> **What to work on**: The expected output is a verbatim reprint of the lines from the beginning of the data that follows through the line that contains "Here is the".

(Entries taken from a collection)
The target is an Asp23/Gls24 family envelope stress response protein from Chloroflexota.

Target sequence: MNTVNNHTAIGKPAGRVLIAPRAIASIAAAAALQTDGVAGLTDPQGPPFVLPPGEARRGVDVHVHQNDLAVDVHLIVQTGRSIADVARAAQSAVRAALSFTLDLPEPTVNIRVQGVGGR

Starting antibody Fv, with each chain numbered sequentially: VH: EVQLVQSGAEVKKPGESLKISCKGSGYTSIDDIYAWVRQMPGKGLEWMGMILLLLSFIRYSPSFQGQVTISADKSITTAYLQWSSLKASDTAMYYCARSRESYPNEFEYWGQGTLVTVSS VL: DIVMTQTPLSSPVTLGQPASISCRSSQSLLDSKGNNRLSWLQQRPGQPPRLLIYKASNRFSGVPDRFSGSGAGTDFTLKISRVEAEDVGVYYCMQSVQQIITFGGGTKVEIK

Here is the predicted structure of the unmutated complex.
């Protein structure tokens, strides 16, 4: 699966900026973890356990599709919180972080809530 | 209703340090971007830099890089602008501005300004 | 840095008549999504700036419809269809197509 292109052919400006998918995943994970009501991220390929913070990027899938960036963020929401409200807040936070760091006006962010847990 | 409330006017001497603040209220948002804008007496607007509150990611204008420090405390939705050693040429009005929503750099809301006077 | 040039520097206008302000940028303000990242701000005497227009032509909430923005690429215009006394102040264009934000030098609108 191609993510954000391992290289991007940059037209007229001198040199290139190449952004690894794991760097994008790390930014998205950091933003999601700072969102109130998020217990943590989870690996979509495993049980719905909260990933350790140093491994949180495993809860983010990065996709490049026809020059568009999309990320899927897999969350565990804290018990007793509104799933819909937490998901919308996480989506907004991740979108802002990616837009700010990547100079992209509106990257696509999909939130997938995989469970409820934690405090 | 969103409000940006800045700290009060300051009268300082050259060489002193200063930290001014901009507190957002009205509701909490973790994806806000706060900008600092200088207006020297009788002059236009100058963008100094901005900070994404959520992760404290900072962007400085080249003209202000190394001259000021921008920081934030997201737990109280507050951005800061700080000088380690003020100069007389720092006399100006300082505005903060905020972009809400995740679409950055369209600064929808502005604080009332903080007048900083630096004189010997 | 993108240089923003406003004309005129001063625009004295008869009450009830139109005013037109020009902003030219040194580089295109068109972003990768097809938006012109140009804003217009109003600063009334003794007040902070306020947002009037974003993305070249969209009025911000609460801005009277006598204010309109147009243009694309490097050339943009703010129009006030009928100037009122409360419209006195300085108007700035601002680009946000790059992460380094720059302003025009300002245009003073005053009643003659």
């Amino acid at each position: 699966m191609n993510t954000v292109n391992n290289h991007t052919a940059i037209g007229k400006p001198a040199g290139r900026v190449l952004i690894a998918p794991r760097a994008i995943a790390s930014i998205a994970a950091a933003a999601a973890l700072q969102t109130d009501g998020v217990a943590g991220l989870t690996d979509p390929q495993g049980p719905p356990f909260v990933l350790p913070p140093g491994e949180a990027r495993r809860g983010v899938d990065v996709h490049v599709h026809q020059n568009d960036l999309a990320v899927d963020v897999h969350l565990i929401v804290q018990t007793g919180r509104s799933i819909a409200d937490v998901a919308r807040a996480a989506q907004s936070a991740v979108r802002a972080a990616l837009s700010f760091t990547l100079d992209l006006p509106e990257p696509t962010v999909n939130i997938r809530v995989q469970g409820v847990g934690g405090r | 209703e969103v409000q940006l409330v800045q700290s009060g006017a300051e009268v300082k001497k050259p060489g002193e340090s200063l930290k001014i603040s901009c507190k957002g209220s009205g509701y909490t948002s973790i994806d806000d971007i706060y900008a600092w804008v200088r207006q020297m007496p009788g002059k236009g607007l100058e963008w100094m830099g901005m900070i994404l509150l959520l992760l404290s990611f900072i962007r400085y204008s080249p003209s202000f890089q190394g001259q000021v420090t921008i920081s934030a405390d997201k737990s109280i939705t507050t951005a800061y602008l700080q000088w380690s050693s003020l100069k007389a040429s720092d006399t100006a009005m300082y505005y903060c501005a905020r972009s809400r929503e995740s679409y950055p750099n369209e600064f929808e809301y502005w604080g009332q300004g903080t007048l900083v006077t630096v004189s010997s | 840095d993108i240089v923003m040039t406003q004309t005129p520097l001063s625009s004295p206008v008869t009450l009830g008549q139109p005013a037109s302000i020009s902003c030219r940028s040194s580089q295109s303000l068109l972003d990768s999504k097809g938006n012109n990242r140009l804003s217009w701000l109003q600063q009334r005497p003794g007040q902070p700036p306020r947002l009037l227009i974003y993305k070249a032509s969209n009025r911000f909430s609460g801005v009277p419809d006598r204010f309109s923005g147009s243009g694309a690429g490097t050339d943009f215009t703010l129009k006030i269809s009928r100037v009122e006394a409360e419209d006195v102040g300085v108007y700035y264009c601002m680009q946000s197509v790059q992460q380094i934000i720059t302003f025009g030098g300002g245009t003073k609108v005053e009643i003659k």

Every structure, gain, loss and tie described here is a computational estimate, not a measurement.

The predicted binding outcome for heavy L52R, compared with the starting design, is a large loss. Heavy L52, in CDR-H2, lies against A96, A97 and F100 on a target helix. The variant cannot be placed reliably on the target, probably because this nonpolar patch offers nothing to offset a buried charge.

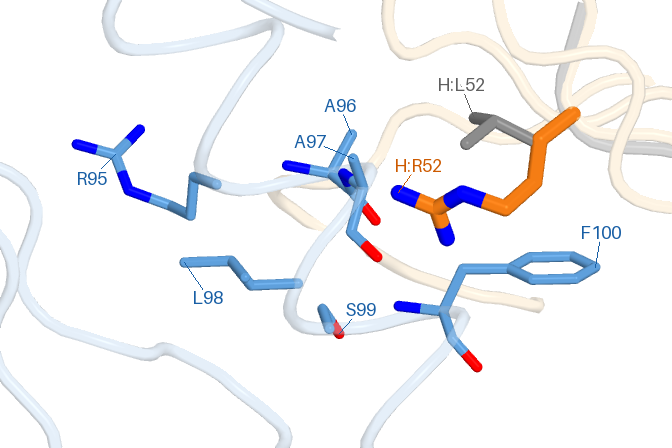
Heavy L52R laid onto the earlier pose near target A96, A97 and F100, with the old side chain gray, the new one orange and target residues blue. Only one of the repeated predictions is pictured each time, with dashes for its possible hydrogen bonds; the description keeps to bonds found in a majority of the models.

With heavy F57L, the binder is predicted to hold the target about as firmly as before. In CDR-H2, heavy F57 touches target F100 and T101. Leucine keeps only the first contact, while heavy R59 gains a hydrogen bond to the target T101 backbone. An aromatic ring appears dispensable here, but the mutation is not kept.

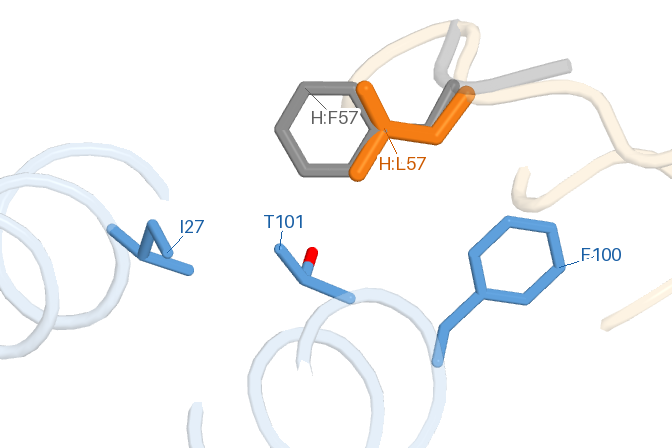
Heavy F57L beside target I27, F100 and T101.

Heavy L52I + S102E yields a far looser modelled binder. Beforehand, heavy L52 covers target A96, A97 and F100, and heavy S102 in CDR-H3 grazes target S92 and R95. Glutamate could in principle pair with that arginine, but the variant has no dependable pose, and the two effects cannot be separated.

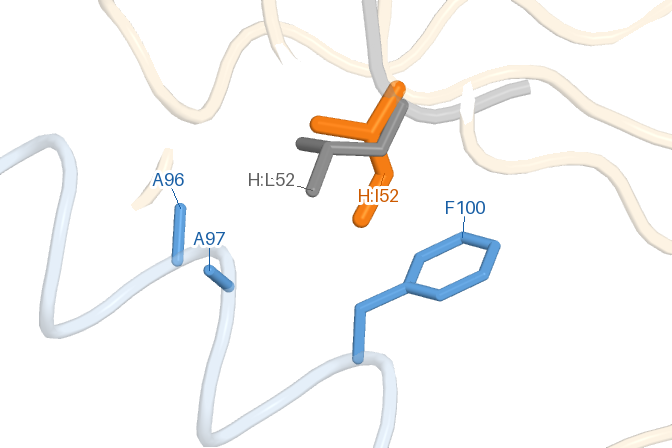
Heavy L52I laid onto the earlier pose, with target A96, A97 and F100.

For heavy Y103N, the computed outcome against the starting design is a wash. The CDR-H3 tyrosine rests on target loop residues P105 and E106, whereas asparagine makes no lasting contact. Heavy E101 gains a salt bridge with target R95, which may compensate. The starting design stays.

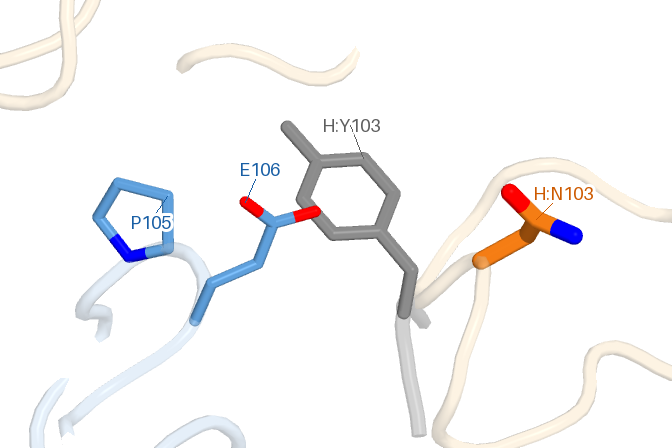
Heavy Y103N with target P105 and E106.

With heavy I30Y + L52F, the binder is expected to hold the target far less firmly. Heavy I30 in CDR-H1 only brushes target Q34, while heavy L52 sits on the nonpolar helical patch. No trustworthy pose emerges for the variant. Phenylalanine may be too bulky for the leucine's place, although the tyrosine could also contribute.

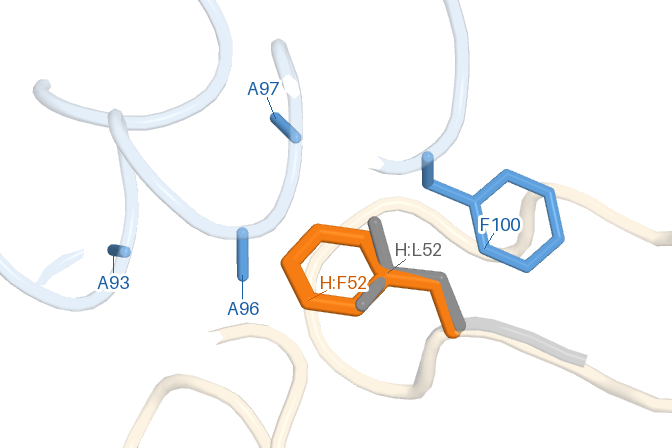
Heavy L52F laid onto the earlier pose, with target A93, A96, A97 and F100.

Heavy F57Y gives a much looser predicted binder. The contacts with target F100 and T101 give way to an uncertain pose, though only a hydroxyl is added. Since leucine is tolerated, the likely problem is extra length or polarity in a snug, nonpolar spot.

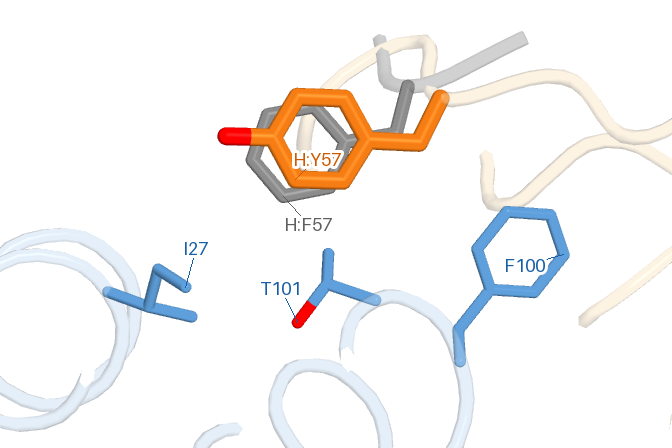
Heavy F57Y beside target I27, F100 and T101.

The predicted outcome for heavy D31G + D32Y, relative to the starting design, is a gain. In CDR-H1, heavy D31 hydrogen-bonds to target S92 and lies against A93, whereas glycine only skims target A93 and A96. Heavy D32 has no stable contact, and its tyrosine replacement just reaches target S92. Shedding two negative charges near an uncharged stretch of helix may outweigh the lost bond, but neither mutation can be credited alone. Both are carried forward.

> **Result of this task**:
The target is an Asp23/Gls24 family envelope stress response protein from Chloroflexota.

Target sequence: MNTVNNHTAIGKPAGRVLIAPRAIASIAAAAALQTDGVAGLTDPQGPPFVLPPGEARRGVDVHVHQNDLAVDVHLIVQTGRSIADVARAAQSAVRAALSFTLDLPEPTVNIRVQGVGGR

Starting antibody Fv, with each chain numbered sequentially: VH: EVQLVQSGAEVKKPGESLKISCKGSGYTSIDDIYAWVRQMPGKGLEWMGMILLLLSFIRYSPSFQGQVTISADKSITTAYLQWSSLKASDTAMYYCARSRESYPNEFEYWGQGTLVTVSS VL: DIVMTQTPLSSPVTLGQPASISCRSSQSLLDSKGNNRLSWLQQRPGQPPRLLIYKASNRFSGVPDRFSGSGAGTDFTLKISRVEAEDVGVYYCMQSVQQIITFGGGTKVEIK

Here is the predicted structure of the unmutated complex.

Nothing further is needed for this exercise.